Private and Utilitarian Spaces

  • The main bedroom was a private, predominantly feminine space, decorated in delicate pastels, with an emphasis on comfort and prettiness.
  • Service rooms, on the other hand, were severely practical in their presentation.
    Picture of Drawing room suites from the F. Tritton Furniture Catalogue, Brisbane, circa 1906 (Queensland Museum)
    Picture of Drawing room suites from the F. Tritton Furniture Catalogue, Brisbane, circa 1906 (Queensland Museum)
  • The kitchen was usually a simple undecorated room, while the bathroom was often no more than a built-in corner of the back verandah or beneath the house.

Federation furnishings

  • The furnishings of the main rooms of Queenslander houses changed with the transition from the Colonial/Victorian era to Federation.
  • Red cedar disappeared from fashion – just in time to save it from extinction – to be replaced by silky oak, Queensland maple, white cedar and stained pine.
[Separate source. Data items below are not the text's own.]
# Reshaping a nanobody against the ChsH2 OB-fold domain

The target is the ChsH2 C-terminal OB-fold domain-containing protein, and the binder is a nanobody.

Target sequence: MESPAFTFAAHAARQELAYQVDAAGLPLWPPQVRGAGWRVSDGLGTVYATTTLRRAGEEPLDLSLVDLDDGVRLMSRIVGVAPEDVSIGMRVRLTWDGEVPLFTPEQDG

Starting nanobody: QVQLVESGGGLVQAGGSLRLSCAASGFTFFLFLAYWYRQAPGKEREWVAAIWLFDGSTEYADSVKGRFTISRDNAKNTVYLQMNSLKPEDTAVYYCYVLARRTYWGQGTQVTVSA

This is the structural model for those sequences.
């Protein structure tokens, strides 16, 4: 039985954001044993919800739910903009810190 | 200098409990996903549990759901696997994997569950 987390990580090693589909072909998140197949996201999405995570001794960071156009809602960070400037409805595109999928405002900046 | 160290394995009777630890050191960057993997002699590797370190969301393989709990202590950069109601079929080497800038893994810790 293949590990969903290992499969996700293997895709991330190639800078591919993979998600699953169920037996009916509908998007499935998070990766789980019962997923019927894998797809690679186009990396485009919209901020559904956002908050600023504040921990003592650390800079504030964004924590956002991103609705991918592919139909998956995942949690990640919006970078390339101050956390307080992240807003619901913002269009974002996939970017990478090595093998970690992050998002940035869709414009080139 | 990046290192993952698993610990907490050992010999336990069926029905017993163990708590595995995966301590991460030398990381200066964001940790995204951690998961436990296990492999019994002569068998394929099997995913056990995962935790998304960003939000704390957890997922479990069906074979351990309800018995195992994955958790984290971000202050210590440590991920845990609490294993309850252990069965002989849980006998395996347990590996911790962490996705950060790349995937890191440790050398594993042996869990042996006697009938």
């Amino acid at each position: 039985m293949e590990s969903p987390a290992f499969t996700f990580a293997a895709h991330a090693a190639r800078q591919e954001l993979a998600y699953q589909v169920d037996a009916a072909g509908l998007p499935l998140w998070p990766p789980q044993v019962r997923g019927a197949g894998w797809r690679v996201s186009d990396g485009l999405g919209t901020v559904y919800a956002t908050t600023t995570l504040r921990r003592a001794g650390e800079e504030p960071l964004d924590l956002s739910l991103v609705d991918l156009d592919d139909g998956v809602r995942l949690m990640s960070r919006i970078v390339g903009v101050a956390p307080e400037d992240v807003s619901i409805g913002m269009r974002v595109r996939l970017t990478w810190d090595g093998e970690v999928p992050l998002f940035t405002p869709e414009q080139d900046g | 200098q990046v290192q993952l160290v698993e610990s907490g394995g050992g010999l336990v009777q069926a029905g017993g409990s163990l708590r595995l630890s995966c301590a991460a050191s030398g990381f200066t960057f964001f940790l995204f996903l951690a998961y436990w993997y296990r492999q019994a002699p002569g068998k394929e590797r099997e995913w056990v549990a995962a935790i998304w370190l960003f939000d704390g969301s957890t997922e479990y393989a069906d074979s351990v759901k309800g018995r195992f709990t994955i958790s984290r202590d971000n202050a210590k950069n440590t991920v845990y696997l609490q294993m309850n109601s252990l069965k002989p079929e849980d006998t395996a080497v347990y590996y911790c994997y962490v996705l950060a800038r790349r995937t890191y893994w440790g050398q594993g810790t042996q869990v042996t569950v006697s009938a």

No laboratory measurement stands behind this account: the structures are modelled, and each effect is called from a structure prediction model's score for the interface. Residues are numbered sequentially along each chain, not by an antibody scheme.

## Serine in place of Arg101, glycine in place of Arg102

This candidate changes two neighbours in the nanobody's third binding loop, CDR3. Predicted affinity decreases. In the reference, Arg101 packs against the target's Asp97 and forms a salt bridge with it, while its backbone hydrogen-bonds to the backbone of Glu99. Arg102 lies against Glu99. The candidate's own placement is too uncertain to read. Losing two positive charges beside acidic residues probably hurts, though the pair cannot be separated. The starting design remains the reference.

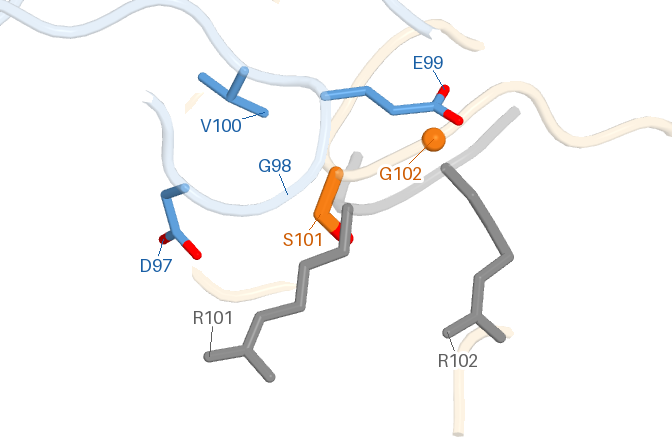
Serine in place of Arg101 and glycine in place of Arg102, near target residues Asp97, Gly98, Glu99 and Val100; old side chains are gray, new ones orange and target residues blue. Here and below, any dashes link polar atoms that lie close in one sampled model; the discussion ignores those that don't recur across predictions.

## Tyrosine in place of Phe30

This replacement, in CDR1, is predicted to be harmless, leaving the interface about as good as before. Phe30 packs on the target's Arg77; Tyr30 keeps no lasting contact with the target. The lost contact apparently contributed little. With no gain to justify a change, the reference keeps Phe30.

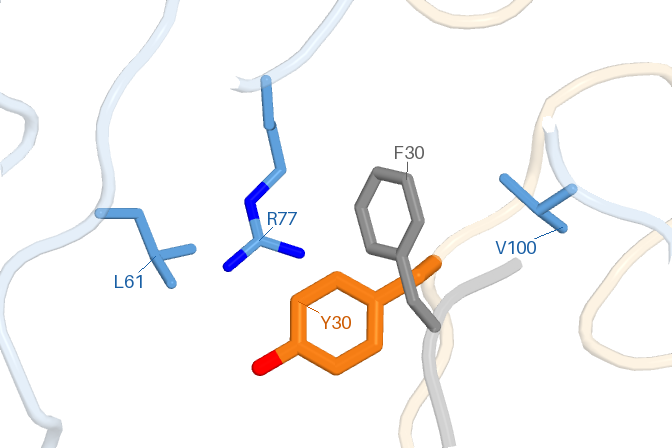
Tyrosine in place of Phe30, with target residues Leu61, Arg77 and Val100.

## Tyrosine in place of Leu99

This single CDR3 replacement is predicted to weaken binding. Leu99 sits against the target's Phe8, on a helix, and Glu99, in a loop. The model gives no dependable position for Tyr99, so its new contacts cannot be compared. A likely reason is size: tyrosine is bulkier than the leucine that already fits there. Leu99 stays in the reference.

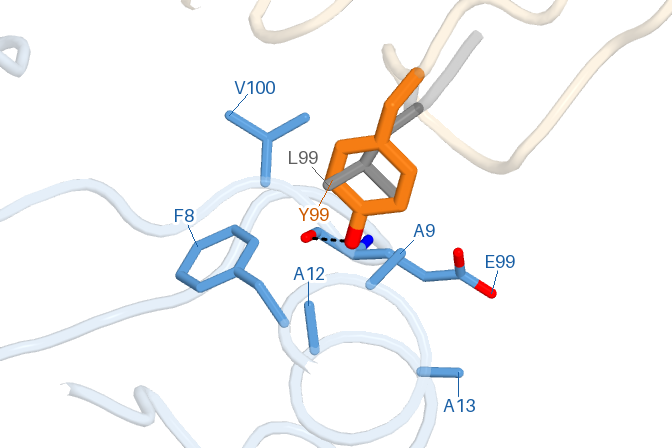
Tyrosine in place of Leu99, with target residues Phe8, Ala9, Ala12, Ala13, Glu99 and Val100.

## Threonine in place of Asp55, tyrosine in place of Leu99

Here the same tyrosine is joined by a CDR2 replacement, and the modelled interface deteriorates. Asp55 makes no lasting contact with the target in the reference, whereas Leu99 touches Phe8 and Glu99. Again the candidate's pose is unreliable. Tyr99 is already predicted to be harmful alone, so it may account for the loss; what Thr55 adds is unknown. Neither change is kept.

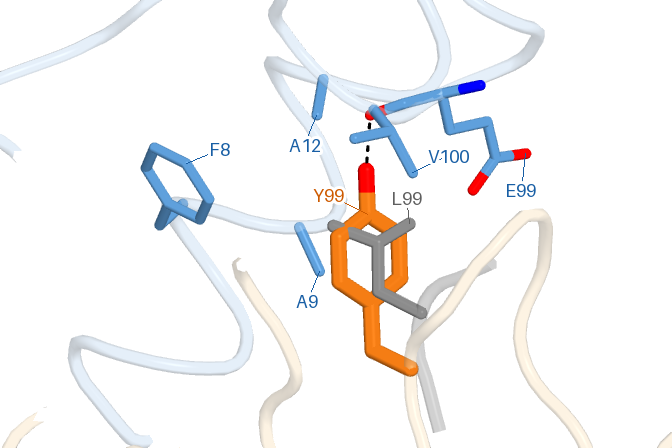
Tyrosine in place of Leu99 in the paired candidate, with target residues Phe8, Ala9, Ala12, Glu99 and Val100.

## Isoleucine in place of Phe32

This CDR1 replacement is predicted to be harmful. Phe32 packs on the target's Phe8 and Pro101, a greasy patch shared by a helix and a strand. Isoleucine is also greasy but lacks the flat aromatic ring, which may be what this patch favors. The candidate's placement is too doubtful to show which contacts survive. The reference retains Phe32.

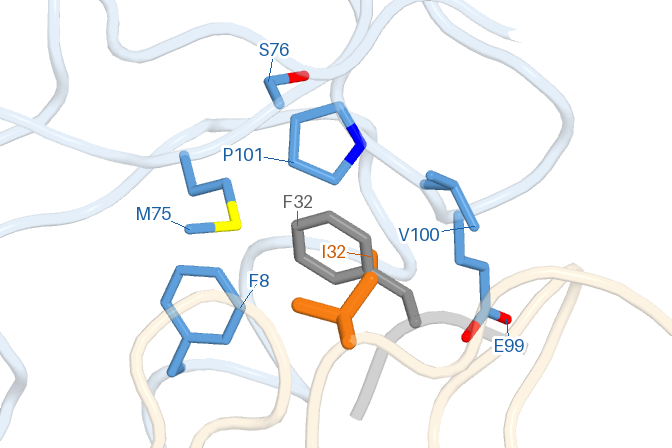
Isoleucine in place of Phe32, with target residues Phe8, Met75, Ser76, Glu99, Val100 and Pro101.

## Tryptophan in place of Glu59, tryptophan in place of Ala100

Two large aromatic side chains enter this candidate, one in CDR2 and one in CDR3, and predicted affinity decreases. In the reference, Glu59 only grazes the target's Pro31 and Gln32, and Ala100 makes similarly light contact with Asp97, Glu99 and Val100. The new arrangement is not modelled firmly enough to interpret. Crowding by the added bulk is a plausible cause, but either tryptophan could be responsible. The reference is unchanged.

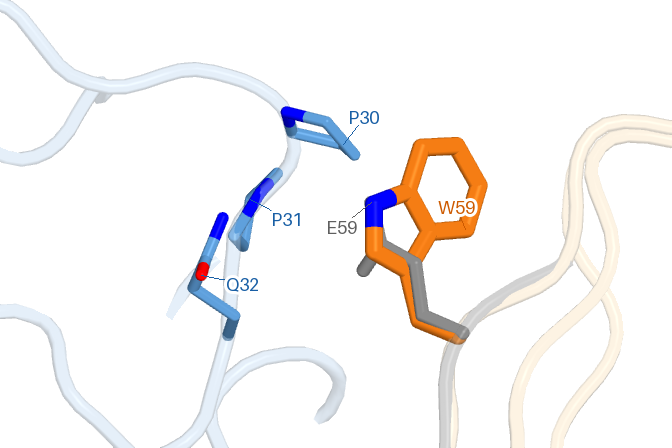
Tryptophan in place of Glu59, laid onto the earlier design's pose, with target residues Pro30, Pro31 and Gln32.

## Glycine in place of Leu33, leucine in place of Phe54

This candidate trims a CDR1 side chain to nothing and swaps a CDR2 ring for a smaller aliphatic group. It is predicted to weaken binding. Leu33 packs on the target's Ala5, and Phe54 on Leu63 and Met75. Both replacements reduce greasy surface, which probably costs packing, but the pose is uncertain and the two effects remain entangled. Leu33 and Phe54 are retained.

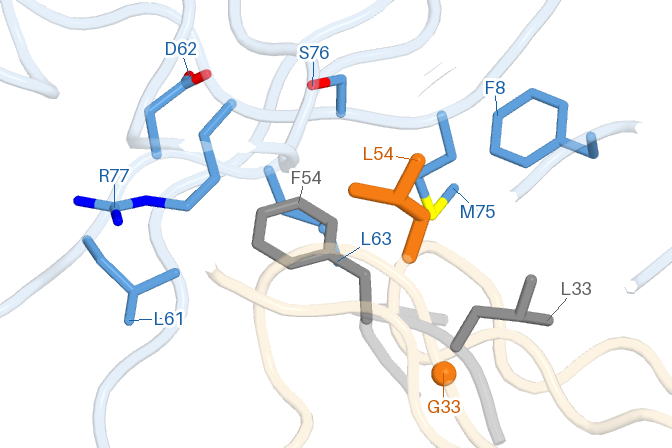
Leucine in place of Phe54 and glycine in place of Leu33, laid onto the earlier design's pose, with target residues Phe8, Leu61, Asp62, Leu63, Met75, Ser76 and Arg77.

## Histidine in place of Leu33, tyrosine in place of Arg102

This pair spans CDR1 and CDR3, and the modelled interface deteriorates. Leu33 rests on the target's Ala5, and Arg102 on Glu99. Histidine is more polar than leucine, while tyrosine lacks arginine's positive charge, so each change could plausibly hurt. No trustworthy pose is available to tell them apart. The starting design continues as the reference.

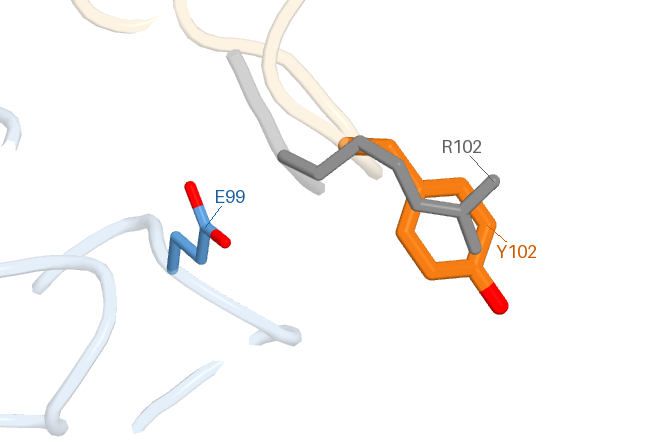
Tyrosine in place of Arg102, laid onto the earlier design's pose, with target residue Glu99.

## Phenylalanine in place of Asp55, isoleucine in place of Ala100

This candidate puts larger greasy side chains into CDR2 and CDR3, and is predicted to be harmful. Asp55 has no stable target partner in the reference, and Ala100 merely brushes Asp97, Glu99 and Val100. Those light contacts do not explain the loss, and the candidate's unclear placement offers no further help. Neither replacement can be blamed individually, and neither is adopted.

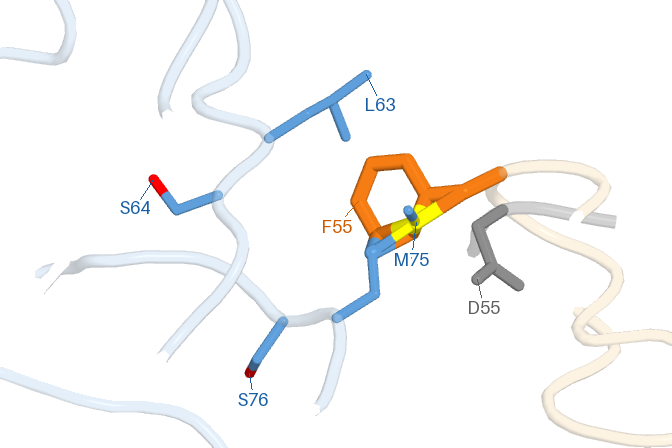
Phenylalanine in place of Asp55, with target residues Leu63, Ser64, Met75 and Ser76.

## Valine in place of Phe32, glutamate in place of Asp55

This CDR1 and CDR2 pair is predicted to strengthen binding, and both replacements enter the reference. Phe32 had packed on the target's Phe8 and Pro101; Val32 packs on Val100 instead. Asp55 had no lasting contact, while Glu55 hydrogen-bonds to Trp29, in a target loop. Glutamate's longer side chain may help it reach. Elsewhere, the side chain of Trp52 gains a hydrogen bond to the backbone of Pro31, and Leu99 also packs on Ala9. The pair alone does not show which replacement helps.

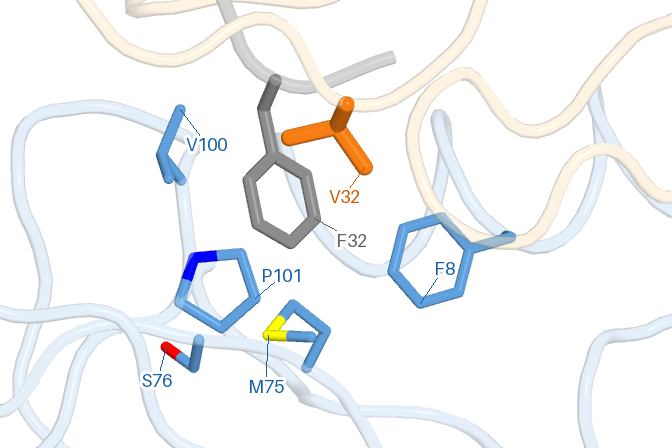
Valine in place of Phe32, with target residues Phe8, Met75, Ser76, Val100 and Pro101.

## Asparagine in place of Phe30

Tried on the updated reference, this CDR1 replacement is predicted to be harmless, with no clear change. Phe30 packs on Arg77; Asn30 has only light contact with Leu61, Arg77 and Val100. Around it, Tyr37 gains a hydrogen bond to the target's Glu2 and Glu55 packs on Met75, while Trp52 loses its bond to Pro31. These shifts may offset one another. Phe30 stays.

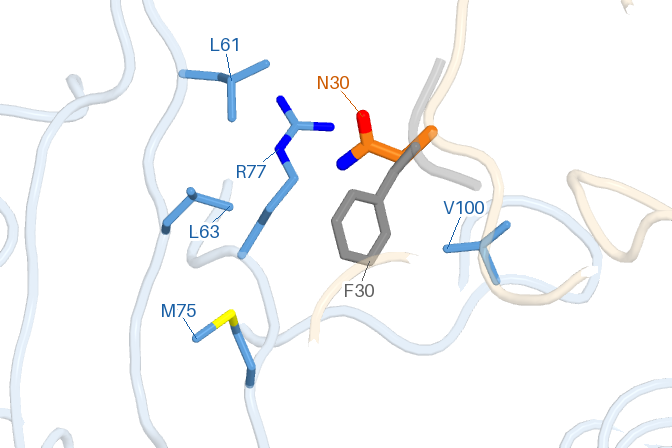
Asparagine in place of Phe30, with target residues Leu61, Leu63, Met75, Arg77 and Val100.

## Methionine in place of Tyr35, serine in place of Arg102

The timbers were often fumed with ammonia to enrich their colour to a warm brown.
  • The new fully-upholstered lounging armchair made its appearance. In the bedroom, the dressing table was a chest of drawers with a mirror attached, and a box ottoman replaced the old trunk for clothes storage.
  • There was a real acknowledgment of our climate in the design and use of furniture. Cane, willow, bamboo and linen grass furniture entered the scene.